YOUR TASK: Everything below from the line with "S20→N near target" through the line with "Q: What happens" must be retyped exactly, except the pictures.

WORKING DATA:
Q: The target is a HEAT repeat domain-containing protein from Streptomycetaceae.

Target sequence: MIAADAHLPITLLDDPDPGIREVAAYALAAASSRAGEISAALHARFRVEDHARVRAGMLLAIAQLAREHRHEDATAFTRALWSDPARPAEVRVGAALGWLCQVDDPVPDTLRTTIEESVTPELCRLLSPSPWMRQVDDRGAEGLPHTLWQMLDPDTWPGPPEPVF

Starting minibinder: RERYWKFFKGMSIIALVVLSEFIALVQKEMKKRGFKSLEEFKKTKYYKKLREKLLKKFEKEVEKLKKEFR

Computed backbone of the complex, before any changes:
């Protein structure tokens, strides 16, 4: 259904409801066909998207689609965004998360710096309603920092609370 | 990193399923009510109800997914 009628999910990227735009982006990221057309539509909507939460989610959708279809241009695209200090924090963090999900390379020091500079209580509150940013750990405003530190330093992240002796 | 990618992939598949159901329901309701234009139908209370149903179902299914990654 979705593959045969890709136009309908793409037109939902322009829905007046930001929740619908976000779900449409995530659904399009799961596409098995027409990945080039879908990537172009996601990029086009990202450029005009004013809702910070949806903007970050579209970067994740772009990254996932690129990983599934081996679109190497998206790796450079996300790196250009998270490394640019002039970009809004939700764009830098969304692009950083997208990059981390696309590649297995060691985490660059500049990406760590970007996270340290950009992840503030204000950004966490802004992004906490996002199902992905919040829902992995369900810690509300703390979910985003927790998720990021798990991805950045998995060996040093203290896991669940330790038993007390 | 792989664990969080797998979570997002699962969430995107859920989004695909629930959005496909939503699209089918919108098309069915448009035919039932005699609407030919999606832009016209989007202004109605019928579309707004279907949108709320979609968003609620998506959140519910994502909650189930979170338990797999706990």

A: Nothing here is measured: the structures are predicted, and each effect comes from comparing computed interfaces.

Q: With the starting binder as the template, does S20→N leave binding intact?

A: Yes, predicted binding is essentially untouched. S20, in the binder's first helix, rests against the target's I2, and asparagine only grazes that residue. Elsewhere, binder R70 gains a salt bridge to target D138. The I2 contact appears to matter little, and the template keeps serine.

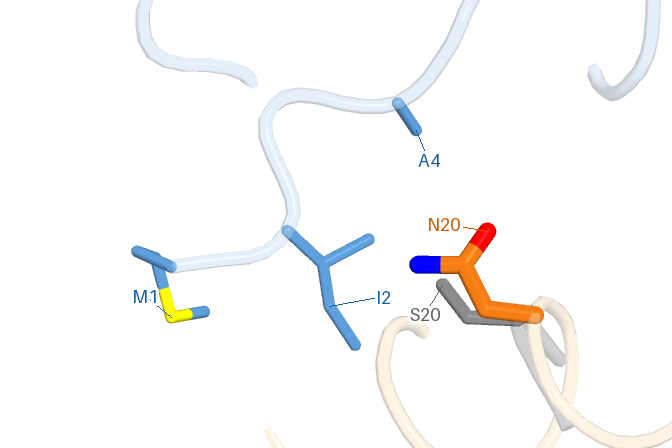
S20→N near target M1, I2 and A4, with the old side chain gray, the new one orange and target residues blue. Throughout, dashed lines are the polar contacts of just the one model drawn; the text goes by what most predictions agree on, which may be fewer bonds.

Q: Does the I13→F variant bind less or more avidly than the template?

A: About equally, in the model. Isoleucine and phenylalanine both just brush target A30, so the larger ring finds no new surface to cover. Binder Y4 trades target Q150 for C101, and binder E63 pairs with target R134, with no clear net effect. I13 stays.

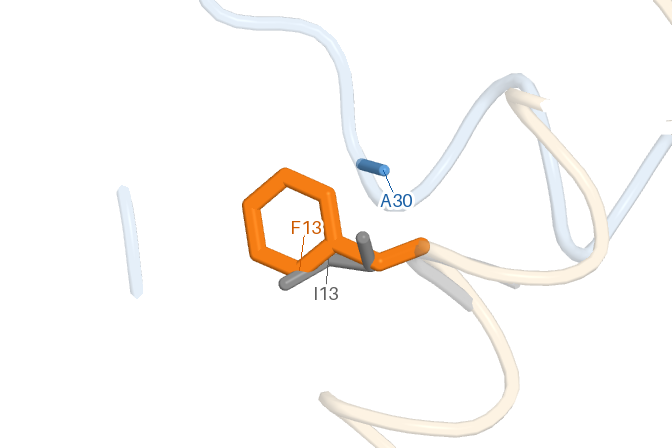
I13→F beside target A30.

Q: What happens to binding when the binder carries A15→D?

* * *

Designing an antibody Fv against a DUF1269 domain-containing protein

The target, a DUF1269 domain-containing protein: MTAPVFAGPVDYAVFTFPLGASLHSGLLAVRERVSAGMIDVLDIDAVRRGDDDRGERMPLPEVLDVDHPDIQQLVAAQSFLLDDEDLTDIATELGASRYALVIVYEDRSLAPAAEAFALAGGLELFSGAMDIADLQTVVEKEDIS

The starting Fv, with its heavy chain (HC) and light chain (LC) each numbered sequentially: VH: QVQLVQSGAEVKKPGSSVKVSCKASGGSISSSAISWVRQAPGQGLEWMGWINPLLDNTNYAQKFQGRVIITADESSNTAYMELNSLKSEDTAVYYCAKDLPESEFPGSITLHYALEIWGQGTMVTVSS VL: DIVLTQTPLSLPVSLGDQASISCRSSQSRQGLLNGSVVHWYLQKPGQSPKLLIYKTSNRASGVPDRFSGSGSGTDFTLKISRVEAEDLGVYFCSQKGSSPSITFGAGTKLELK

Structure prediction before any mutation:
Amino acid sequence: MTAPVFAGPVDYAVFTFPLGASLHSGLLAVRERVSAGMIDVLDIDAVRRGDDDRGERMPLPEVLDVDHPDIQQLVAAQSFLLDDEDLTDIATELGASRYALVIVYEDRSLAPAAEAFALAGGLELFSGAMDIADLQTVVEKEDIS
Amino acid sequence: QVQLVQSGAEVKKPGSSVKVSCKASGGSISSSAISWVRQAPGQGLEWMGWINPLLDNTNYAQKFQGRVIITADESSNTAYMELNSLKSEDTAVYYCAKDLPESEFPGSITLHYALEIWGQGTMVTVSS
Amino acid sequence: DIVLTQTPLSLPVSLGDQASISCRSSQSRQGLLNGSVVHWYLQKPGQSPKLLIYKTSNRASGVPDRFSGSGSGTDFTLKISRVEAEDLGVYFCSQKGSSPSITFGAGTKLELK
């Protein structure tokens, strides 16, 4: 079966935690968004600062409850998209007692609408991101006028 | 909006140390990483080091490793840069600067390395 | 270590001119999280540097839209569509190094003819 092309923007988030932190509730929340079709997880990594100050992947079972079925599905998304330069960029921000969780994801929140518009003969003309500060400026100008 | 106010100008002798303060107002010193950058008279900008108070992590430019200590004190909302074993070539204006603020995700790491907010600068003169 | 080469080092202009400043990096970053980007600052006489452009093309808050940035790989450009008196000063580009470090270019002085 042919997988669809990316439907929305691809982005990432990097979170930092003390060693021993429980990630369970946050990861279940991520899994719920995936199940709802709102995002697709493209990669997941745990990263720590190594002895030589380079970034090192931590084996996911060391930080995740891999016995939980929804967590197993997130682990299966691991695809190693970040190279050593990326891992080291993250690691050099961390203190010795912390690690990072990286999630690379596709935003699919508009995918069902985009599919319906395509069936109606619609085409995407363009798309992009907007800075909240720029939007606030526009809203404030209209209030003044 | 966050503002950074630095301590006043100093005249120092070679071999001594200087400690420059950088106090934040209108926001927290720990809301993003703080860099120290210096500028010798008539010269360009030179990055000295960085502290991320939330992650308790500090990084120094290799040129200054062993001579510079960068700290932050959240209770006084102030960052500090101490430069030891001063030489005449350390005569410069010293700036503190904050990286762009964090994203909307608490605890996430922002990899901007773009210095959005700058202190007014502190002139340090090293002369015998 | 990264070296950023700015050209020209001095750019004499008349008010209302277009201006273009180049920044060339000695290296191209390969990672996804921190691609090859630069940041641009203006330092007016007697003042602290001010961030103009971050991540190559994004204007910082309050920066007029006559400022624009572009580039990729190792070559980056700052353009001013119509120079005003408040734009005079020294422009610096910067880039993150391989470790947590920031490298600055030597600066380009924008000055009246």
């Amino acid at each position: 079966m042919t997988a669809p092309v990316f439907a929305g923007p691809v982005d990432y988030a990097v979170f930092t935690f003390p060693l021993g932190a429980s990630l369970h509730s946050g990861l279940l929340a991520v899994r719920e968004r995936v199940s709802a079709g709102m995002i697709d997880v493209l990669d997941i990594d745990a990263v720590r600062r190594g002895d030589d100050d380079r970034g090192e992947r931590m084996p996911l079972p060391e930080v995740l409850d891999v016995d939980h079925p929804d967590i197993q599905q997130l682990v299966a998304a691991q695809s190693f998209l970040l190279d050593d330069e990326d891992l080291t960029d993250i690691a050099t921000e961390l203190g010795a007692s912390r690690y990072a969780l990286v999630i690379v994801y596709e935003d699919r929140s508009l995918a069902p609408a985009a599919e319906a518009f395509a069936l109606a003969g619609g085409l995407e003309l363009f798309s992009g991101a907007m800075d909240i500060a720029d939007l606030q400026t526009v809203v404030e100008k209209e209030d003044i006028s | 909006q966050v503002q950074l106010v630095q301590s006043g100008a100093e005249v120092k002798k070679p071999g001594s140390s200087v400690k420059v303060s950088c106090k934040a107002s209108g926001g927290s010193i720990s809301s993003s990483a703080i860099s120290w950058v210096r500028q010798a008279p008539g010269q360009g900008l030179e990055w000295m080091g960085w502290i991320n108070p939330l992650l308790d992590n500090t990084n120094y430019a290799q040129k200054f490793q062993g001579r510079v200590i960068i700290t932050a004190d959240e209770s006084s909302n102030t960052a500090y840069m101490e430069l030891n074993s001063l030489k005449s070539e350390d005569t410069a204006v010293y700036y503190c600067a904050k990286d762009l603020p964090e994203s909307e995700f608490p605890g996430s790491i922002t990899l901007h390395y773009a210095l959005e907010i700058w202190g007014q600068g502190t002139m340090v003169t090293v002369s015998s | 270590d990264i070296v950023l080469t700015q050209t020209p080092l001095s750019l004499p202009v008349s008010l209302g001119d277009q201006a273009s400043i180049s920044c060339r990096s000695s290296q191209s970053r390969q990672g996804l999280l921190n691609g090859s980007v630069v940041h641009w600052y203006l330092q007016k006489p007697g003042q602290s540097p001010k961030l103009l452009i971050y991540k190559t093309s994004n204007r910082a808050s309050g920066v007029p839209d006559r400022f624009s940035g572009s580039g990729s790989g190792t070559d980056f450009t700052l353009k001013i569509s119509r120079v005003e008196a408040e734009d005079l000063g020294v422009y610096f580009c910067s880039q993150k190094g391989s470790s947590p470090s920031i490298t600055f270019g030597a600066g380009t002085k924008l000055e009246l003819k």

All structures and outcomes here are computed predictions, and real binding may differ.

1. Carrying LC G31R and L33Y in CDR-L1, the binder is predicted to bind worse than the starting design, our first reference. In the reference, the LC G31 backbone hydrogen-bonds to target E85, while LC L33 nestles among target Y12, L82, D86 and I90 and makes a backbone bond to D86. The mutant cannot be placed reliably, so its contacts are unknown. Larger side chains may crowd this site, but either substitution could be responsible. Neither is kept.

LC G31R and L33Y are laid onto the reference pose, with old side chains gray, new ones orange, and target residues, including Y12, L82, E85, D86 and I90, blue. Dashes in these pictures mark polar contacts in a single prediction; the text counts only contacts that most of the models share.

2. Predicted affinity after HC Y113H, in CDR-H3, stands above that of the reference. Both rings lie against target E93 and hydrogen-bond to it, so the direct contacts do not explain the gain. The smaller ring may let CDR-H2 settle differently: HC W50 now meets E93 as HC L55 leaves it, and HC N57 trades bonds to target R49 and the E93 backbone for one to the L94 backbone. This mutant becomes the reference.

TASK RESPONSE:
S20→N near target M1, I2 and A4, with the old side chain gray, the new one orange and target residues blue. Throughout, dashed lines are the polar contacts of just the one model drawn; the text goes by what most predictions agree on, which may be fewer bonds.

Q: Does the I13→F variant bind less or more avidly than the template?

A: About equally, in the model. Isoleucine and phenylalanine both just brush target A30, so the larger ring finds no new surface to cover. Binder Y4 trades target Q150 for C101, and binder E63 pairs with target R134, with no clear net effect. I13 stays.

I13→F beside target A30.

Q: What happens to binding when the binder carries A15→D?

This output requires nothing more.